■ Data for analysis:
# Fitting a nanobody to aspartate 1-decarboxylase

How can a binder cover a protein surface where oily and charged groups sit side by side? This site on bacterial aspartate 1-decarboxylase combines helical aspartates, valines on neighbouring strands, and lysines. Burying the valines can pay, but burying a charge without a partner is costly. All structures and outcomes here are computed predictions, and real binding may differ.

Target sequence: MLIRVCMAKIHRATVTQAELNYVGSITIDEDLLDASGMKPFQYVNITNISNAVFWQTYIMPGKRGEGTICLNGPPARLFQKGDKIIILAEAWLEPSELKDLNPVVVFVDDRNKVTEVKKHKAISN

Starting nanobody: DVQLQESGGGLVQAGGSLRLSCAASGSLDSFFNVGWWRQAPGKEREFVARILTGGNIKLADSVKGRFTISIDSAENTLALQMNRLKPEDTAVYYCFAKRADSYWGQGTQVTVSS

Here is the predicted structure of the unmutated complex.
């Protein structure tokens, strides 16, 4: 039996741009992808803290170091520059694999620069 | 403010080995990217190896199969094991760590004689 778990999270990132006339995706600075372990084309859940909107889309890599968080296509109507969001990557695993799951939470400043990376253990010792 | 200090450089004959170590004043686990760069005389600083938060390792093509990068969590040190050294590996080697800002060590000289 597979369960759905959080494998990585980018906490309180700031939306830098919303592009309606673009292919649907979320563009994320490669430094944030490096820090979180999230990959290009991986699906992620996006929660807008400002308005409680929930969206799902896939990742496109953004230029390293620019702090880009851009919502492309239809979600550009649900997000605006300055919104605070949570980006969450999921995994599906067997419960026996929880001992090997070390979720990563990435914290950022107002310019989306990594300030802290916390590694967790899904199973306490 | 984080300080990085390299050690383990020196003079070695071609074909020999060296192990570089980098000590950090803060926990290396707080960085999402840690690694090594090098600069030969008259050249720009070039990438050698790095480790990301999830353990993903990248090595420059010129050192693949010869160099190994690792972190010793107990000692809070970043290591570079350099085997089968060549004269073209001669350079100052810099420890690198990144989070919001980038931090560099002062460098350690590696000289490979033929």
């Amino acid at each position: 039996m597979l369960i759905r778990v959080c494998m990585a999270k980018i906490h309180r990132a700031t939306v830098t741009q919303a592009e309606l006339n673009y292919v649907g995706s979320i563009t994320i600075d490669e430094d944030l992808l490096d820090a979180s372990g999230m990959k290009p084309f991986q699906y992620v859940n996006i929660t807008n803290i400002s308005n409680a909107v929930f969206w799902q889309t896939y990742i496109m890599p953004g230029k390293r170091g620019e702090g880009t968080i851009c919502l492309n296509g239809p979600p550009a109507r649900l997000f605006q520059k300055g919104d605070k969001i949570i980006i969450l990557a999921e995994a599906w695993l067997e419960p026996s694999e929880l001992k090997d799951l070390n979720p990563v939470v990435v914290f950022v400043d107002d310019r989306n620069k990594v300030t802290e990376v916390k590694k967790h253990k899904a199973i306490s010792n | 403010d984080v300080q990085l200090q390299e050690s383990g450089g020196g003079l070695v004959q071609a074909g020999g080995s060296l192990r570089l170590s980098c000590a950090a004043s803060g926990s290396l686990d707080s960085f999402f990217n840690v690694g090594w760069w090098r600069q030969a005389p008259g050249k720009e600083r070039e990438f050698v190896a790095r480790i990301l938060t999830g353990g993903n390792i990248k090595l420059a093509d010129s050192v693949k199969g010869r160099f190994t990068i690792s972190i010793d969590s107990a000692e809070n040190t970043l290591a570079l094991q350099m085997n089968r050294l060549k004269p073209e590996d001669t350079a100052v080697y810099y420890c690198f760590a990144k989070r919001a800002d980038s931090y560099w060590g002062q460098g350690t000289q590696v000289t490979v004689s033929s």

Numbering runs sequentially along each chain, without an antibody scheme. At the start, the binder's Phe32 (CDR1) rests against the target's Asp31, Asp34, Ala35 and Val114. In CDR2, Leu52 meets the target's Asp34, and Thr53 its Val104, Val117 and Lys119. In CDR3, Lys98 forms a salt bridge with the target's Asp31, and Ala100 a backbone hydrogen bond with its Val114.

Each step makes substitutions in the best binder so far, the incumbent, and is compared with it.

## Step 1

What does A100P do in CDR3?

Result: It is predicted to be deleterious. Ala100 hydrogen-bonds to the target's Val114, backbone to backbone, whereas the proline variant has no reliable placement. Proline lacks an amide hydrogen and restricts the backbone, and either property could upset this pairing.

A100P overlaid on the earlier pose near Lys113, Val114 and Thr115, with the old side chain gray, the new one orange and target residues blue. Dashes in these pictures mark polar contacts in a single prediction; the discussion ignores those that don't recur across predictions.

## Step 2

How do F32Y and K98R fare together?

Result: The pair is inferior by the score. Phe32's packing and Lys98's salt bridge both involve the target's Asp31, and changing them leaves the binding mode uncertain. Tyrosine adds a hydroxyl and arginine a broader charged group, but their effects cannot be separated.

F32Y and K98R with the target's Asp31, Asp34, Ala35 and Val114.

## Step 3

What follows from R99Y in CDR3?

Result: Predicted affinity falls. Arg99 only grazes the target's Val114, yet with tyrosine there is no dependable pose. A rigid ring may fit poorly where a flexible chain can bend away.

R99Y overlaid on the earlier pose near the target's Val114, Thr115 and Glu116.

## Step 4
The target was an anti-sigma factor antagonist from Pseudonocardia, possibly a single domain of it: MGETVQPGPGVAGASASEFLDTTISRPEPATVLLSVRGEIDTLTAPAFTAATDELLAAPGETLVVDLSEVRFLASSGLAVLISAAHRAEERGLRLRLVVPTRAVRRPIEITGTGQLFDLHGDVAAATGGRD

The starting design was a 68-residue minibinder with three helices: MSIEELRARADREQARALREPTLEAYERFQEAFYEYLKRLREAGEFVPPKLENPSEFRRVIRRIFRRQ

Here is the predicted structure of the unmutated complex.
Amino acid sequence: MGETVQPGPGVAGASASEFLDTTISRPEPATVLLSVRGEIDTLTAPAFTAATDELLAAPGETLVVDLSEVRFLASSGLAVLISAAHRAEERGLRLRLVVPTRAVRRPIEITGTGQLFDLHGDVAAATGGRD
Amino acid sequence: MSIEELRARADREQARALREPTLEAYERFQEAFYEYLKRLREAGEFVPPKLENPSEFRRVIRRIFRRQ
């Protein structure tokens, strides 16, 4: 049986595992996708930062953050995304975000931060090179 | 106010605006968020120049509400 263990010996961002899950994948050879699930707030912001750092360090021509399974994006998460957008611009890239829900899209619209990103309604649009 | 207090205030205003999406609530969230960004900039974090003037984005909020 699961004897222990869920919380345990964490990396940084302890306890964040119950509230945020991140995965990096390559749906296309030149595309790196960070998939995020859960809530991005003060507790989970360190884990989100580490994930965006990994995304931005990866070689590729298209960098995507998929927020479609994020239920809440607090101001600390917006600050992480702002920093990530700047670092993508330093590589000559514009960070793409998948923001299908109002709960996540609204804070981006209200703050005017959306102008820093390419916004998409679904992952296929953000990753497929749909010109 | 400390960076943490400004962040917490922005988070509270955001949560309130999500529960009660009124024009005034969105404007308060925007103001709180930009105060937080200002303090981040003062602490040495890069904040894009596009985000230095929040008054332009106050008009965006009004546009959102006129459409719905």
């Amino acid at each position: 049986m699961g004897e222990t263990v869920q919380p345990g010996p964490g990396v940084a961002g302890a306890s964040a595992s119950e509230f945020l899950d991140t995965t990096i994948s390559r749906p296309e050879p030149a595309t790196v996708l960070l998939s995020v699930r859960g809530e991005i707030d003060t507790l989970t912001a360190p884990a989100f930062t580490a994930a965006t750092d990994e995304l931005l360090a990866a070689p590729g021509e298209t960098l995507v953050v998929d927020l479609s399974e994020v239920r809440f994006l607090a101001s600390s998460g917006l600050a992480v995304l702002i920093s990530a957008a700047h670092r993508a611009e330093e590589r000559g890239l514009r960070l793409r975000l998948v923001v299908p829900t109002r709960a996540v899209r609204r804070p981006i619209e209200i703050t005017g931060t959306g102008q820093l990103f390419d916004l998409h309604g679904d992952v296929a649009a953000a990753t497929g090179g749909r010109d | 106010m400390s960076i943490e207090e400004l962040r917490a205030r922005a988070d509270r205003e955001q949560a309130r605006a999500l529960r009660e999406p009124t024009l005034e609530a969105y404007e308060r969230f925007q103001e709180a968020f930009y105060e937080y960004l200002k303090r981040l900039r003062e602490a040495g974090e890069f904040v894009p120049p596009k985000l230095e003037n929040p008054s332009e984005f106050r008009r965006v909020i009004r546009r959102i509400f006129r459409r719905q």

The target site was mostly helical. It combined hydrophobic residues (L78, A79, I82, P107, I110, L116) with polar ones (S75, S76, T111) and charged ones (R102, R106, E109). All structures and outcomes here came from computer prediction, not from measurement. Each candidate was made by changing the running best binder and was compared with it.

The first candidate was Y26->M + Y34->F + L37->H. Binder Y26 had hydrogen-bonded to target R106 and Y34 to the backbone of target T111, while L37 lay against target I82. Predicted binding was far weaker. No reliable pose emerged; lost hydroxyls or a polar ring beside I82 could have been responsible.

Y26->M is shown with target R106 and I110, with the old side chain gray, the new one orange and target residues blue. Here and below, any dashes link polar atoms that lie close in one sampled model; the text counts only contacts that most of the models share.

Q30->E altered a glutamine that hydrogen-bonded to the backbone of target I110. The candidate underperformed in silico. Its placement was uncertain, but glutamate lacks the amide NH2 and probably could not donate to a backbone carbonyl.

■ Instructions for the task: Pick out, from the lines above, every one that contains the string "nanobody".

■ Task result:
# Fitting a nanobody to aspartate 1-decarboxylase
Starting nanobody: DVQLQESGGGLVQAGGSLRLSCAASGSLDSFFNVGWWRQAPGKEREFVARILTGGNIKLADSVKGRFTISIDSAENTLALQMNRLKPEDTAVYYCFAKRADSYWGQGTQVTVSS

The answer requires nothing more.